Chinese geoscientist

Li Jun (born 1982) is a Chinese geoscientist specializing in hyperspectral imaging for applications in remote sensing. She is a professor in the School of Computer Science of the China University of Geosciences in Wuhan, and the editor-in-chief of the IEEE Journal of Selected Topics in Applied Earth Observations and Remote Sensing (J-STARS).

==Education and career==
Li is originally from Hunan, where she was born in 1982. She studied geographic information systems as an undergraduate at Hunan Normal University, graduating in 1984, and then shifted to remote sensing for a master's degree at Peking University in 2007. She completed a Ph.D. in electrical and computer engineering through the Instituto Superior Técnico of the University of Lisbon in Portugal, in 2011. Her dissertation, Discriminative Hyperspectral Image Segmentation, was supervised by José Bioucas-Dias.
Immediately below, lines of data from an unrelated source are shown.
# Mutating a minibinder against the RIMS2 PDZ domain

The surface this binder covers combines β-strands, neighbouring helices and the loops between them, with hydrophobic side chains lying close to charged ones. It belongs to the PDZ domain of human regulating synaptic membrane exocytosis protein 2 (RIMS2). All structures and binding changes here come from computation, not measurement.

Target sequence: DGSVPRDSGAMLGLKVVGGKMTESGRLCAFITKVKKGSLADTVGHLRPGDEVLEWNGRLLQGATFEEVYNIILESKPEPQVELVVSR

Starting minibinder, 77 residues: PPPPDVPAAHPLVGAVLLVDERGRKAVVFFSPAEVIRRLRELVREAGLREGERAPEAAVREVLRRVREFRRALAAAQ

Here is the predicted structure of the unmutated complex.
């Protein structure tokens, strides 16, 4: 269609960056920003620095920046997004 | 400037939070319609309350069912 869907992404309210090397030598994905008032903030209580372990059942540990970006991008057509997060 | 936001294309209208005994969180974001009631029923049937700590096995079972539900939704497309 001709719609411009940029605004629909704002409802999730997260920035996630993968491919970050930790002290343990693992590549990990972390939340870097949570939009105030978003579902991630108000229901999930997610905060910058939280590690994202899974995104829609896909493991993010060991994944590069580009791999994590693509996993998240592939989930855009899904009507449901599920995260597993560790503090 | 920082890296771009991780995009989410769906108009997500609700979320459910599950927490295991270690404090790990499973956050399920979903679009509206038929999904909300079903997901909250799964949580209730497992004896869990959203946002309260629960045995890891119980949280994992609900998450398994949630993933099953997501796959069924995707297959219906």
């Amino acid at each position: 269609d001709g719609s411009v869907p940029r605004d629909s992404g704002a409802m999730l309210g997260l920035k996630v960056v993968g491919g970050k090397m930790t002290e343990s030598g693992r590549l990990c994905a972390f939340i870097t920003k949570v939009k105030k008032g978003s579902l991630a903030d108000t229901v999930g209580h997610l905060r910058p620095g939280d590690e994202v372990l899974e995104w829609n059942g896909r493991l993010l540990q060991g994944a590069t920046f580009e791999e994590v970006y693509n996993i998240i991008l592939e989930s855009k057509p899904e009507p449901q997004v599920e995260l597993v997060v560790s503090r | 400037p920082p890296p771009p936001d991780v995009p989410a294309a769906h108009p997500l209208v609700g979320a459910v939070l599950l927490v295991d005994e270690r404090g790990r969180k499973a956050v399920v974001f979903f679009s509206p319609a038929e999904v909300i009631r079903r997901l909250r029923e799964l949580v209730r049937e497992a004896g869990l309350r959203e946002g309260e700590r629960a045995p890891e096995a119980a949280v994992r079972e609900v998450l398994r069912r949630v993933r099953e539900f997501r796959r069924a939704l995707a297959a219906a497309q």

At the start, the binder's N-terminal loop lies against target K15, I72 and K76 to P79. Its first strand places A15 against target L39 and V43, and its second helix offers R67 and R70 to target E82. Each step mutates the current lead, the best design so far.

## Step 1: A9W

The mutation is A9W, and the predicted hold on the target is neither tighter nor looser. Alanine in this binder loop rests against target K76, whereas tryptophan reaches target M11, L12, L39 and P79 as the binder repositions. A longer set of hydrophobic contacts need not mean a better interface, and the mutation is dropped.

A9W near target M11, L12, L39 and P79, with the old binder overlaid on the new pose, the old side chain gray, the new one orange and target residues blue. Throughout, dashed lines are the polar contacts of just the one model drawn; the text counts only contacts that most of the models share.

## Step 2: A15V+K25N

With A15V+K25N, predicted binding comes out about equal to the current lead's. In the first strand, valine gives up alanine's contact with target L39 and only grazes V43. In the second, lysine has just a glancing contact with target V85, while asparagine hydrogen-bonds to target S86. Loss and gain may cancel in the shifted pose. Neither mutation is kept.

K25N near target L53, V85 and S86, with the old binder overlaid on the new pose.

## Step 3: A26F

After postdoctoral research at the University of Extremadura in Spain from 2011 to 2013, she became a professor at Sun Yat-sen University from 2014 to 2018. She later moved to the College of Electrical and Information Engineering at Hunan University, and then to her present position in the School of Computer Science of the China University of Geosciences.

She was named as editor-in-chief of J-STARS in 2020.

==Recognition==
Li was elected as an IEEE Fellow in 2021, "for contributions in hyperspectral image processing".